8. A system as in claim 1, wherein the outermost layer comprises Biosil platinum cured material.

9. A system as in claim 1, wherein the innermost layer comprises a Shinitsu peroxide cured material.

10. A system as in claim 1, wherein the tubing comprises more than two layers.

11. A medicant infusion pump system, comprising:

a tubing having an outermost layer formed of a cut-resistant material, an intermediate layer formed of a material that is more resilient than the outermost layer, and an innermost layer formed of a material having low migration properties;

a pump mechanism mechanically coupled to the tubing and configured to act on at least a portion of the tubing to cause fluid flow through the tubing.

12. A system as in claim 11, wherein the outermost layer comprises a platinum catalyzed material.

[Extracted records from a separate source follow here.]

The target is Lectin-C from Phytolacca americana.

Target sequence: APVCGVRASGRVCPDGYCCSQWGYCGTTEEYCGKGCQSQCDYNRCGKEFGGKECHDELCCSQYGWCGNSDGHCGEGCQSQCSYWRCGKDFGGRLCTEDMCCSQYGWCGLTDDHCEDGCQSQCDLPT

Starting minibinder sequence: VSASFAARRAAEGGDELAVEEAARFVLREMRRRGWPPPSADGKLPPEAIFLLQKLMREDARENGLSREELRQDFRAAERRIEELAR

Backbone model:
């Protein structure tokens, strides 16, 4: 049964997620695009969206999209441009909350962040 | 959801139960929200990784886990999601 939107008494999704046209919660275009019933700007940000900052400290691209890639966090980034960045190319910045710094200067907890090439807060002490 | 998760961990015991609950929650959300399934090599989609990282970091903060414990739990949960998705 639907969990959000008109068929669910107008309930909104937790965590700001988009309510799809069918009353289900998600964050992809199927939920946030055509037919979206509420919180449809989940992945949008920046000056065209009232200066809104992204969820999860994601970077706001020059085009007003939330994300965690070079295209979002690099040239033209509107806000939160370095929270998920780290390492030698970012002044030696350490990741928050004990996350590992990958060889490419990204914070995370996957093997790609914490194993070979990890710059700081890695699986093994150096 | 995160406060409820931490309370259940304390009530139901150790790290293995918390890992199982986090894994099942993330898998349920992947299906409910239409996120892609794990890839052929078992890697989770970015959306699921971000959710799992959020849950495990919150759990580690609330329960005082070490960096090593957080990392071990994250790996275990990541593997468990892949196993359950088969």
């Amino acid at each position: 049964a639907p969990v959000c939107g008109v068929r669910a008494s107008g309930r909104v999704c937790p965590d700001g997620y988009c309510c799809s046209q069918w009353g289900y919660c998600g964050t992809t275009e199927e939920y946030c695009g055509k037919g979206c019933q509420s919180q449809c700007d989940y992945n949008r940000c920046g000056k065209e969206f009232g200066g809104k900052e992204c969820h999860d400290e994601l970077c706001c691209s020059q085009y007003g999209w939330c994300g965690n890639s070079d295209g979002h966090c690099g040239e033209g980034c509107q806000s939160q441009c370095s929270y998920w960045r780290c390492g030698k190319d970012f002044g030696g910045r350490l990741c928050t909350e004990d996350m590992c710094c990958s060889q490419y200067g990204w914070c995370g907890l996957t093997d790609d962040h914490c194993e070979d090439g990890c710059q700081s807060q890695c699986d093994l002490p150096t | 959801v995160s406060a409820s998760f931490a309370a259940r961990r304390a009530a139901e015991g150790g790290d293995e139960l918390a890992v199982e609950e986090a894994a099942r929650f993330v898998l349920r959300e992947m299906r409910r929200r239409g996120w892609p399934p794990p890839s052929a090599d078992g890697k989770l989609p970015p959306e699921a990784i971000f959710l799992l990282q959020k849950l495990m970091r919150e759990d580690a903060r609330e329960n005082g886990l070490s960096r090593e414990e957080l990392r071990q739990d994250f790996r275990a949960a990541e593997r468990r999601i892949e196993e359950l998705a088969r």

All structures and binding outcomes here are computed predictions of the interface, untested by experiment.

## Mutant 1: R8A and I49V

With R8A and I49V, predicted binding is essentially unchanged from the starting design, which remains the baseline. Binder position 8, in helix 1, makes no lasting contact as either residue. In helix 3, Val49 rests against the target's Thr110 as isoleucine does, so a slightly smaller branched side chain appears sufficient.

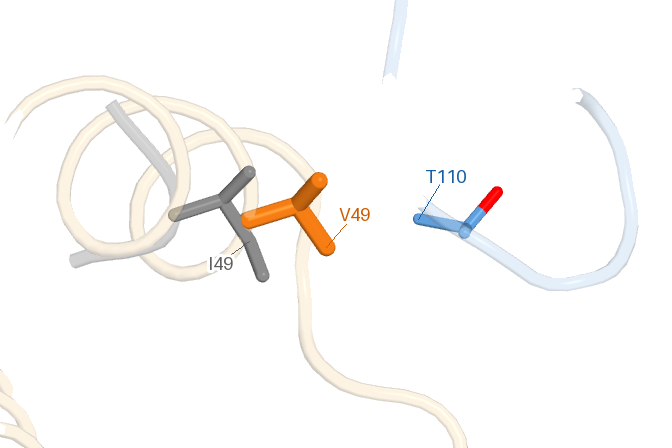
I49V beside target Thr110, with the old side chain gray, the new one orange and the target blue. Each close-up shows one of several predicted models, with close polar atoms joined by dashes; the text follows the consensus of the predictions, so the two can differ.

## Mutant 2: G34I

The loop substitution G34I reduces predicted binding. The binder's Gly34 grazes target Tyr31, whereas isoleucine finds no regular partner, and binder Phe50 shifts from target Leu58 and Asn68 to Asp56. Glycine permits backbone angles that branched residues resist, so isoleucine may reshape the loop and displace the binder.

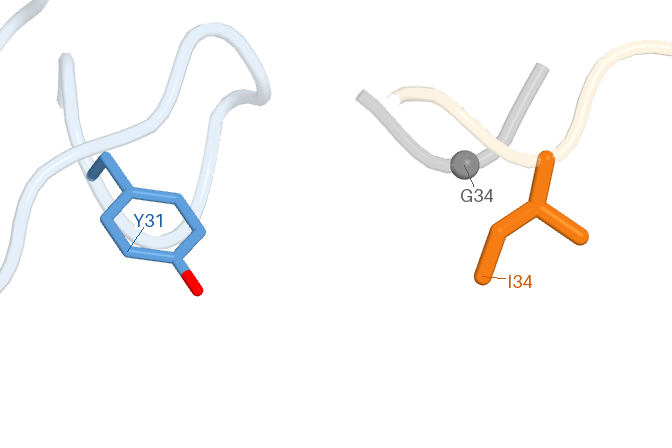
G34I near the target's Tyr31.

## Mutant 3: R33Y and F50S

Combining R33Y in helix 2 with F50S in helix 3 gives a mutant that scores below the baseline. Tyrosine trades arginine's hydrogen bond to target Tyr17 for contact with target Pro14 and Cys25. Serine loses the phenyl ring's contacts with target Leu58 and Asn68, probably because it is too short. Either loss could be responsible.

13. A system as in claim 11, wherein the innermost layer comprises a platinum cured material.

14. A system as in claim 11, wherein the intermediate layer comprises a peroxide catalyzed material.

15. An infusion tubing configured for use with an infusion pump system, the tubing comprising:

a generally cylindrical outermost layer formed of a cut-resistant material; and

an innermost layer positioned concentrically within the outermost layer, the innermost layer formed of a material that is more resilient than the outermost layer, wherein the innermost layer defines an internal lumen through which a medicant may flow.

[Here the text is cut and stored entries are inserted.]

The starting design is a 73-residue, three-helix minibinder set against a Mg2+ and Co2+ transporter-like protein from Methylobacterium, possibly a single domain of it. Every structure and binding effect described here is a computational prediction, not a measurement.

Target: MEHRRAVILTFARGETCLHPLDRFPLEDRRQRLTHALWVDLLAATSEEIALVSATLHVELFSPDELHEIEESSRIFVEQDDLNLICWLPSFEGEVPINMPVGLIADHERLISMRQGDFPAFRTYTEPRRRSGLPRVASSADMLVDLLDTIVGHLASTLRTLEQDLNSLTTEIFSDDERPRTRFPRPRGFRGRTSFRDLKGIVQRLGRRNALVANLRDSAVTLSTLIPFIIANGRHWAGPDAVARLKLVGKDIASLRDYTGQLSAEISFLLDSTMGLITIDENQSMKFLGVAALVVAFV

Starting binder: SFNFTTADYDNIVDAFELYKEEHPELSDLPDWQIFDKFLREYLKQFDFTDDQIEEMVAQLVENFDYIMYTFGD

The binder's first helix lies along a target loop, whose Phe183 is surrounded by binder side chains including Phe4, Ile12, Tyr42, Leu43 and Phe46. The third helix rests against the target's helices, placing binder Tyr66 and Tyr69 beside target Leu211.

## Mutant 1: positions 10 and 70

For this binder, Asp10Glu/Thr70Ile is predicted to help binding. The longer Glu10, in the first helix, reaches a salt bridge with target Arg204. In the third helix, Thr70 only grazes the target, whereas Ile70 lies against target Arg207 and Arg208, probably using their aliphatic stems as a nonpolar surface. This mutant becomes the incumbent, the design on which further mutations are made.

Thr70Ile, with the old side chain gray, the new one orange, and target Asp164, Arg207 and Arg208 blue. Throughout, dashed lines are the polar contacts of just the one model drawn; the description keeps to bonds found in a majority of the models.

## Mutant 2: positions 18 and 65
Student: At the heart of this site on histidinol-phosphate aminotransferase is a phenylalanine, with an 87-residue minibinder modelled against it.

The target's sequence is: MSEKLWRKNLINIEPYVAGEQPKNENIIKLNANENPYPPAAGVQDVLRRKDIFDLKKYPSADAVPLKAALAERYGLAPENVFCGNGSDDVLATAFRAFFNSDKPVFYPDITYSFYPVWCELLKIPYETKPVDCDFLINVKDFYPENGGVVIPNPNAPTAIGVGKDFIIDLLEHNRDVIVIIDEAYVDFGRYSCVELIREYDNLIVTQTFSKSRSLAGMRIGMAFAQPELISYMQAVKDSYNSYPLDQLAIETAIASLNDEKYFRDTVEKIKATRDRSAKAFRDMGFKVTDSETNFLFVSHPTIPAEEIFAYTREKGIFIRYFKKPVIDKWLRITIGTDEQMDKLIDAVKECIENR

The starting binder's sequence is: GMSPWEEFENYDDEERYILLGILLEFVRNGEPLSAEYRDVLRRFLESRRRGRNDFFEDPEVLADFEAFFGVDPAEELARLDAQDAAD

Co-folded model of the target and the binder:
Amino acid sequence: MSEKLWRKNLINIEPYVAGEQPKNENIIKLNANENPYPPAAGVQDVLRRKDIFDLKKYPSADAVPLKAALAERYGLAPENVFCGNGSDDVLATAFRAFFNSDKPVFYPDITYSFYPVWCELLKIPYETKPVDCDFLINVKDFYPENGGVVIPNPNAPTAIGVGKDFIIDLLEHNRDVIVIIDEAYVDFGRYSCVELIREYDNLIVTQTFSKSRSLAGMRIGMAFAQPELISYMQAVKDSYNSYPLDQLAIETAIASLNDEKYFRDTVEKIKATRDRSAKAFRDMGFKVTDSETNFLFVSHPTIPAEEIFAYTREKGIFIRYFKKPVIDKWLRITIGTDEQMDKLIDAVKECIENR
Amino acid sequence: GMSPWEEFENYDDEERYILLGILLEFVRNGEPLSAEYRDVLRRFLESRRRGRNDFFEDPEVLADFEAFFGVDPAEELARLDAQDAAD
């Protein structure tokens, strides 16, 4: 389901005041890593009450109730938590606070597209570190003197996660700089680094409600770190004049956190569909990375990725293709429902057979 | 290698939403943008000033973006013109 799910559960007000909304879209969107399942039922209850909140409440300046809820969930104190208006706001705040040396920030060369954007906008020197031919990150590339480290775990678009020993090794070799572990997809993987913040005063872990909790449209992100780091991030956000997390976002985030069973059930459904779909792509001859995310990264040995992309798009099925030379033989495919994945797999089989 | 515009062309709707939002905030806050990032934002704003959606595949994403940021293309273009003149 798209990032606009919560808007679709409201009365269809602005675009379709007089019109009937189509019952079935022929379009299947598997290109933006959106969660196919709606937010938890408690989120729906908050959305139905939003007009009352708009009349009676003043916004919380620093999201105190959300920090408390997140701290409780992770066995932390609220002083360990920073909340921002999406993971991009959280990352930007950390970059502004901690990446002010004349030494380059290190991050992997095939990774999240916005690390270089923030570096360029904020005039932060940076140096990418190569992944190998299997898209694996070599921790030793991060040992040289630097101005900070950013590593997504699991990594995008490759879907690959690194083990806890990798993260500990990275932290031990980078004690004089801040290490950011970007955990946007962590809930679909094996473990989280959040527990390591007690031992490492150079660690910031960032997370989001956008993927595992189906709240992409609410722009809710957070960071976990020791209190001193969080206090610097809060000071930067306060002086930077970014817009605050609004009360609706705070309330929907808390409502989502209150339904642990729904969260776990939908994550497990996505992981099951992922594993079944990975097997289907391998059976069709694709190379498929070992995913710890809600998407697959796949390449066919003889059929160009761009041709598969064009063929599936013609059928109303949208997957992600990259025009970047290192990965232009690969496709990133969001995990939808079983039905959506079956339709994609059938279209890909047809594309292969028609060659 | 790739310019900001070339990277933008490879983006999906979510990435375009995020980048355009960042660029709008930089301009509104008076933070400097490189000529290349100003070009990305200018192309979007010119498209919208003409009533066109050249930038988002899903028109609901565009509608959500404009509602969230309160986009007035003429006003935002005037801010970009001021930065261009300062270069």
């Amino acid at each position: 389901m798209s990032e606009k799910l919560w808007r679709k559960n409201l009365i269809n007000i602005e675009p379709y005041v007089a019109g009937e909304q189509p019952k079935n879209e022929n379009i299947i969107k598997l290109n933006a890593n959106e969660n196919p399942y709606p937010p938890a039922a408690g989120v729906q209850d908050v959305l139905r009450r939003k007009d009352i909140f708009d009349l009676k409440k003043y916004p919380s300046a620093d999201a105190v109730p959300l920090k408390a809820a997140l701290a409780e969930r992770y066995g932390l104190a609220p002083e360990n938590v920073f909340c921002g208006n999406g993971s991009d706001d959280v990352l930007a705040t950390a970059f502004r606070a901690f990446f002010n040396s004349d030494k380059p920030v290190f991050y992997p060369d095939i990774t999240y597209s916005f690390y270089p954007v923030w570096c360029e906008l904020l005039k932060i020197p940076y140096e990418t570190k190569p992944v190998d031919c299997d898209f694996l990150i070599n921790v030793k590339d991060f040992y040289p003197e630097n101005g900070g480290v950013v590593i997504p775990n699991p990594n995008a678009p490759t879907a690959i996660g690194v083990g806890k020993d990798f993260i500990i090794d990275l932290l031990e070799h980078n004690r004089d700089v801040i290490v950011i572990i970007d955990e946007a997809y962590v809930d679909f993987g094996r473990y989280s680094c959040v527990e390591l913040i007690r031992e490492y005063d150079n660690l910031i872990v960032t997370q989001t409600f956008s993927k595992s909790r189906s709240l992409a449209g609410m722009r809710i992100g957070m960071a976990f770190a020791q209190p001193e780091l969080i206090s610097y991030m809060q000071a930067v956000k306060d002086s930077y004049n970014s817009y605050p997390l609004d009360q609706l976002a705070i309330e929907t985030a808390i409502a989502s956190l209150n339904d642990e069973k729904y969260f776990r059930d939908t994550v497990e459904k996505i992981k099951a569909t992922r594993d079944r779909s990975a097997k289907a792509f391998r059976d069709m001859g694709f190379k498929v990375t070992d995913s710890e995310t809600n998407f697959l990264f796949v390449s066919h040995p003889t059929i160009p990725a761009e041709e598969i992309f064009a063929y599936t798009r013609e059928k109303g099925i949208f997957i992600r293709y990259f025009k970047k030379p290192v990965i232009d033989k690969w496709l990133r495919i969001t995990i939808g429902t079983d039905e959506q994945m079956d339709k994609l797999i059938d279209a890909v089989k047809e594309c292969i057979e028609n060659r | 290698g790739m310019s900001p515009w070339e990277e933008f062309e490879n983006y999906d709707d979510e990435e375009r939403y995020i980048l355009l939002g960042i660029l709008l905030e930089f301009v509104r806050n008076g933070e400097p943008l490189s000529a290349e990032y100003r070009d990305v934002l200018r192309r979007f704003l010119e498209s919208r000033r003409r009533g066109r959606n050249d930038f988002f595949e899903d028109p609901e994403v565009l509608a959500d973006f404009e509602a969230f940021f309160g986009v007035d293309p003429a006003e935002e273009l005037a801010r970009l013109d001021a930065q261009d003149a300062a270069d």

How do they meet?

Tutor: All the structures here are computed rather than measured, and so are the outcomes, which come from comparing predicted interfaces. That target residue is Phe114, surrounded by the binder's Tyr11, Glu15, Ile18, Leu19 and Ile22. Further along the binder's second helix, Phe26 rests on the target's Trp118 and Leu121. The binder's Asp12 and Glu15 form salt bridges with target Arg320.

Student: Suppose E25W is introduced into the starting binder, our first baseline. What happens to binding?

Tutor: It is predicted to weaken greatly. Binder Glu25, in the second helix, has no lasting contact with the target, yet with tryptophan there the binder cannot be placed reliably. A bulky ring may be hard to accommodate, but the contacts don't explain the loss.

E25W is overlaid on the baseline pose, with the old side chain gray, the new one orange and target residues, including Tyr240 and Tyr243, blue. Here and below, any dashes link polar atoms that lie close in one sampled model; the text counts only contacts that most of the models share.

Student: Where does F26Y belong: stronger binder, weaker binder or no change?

16. A tubing as in claim 15, wherein the outermost layer comprises a platinum cured resin.

17. A tubing as in claim 15, wherein the innermost layer comprises a peroxide cured resin.

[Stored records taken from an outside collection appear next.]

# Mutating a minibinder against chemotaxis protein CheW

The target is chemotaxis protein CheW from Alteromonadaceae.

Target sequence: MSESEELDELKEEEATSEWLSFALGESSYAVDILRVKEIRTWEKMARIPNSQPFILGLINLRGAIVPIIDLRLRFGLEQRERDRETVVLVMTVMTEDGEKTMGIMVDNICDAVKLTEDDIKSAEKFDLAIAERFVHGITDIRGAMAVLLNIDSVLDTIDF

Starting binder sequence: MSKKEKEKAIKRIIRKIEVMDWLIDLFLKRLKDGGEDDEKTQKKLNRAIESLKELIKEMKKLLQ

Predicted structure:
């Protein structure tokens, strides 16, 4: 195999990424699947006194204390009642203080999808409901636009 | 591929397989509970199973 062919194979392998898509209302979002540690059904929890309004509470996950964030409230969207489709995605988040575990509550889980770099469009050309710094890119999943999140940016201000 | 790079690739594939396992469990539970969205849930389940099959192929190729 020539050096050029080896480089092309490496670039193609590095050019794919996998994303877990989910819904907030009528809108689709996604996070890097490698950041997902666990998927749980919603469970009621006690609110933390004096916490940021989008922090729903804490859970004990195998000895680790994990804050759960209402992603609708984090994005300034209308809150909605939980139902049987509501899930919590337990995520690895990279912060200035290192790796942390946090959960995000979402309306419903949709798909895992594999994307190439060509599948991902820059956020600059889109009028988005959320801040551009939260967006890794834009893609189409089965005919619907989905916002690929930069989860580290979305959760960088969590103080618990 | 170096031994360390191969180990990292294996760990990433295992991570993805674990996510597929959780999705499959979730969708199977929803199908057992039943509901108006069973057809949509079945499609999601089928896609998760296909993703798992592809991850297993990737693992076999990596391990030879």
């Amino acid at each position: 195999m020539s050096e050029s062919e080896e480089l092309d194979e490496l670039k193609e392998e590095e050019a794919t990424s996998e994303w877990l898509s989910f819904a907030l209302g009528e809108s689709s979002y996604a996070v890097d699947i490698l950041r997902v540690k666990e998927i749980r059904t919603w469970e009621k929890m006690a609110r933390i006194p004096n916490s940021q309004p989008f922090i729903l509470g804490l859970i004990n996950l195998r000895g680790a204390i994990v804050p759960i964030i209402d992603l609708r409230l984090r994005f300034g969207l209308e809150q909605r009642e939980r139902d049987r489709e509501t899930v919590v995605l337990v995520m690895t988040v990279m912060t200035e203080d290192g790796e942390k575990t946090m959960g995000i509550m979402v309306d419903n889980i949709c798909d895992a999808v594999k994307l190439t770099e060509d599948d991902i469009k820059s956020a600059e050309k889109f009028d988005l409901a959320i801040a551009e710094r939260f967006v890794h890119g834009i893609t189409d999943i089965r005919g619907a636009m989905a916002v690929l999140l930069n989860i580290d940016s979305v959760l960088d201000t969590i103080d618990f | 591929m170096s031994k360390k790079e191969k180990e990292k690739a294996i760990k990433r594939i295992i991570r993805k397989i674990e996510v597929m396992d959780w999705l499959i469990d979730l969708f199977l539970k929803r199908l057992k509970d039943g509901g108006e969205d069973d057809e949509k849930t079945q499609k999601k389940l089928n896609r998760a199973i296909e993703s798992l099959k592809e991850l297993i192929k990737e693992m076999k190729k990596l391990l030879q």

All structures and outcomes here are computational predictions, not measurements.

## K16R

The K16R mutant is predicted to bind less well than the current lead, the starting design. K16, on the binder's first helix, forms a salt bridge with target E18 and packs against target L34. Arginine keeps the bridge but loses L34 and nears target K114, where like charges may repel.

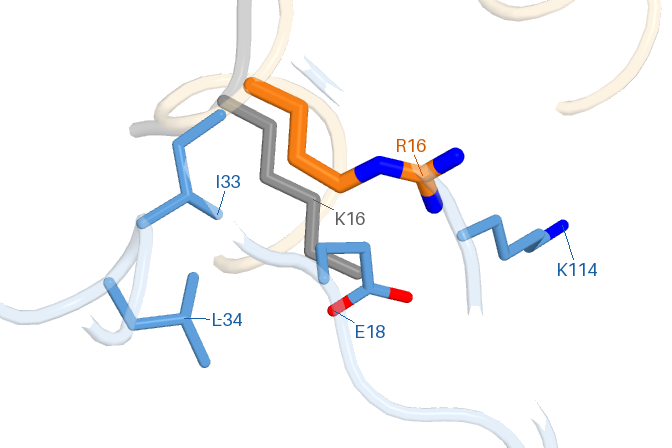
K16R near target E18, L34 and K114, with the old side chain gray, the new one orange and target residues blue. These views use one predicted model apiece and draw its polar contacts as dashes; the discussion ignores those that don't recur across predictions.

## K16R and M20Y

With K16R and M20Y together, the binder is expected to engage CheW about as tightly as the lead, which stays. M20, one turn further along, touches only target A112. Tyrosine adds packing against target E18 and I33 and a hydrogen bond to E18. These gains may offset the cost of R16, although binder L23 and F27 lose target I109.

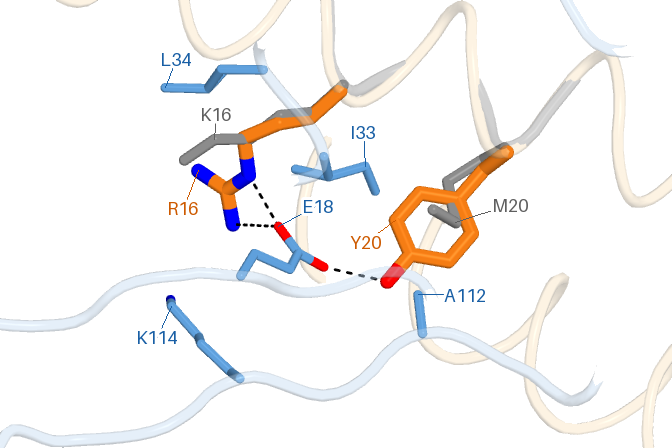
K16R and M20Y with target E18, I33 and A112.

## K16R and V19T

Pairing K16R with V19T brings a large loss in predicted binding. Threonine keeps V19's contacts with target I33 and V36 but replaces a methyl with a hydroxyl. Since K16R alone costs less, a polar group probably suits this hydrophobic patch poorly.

18. A tubing as in claim 15, wherein the innermost and outermost layers are the only layers of the tubing.

19. A tubing as in claim 15, wherein the innermost and outermost layers have different hysteresis properties.

20. A tubing as in claim 15, wherein the tubing is manufactured pursuant to a co-extrusion process.

21. A tubing as in claim 15, wherein the outermost layer comprises Biosil platinum cured material.

22. A tubing as in claim 15, wherein the innermost layer comprises a Shinitsu peroxide cured material.

23. A tubing as in claim 1, wherein the tubing comprises more than two layers.

24. A medicant infusion pump system, comprising:

a tubing having an outermost layer formed of a material having shape recovery characteristics, an intermediate layer formed of a material that has lower moisture permeability than another layer of the tubing, and an innermost layer formed of a material having low migration properties;

a pump mechanism mechanically coupled to the tubing and configured to act on at least a portion of the tubing to cause fluid flow through the tubing.

25. A system as in claim 23, wherein the outermost layer comprises a peroxide catalyzed material.

26. A system as in claim 25, wherein the innermost layer comprises a platinum cured material.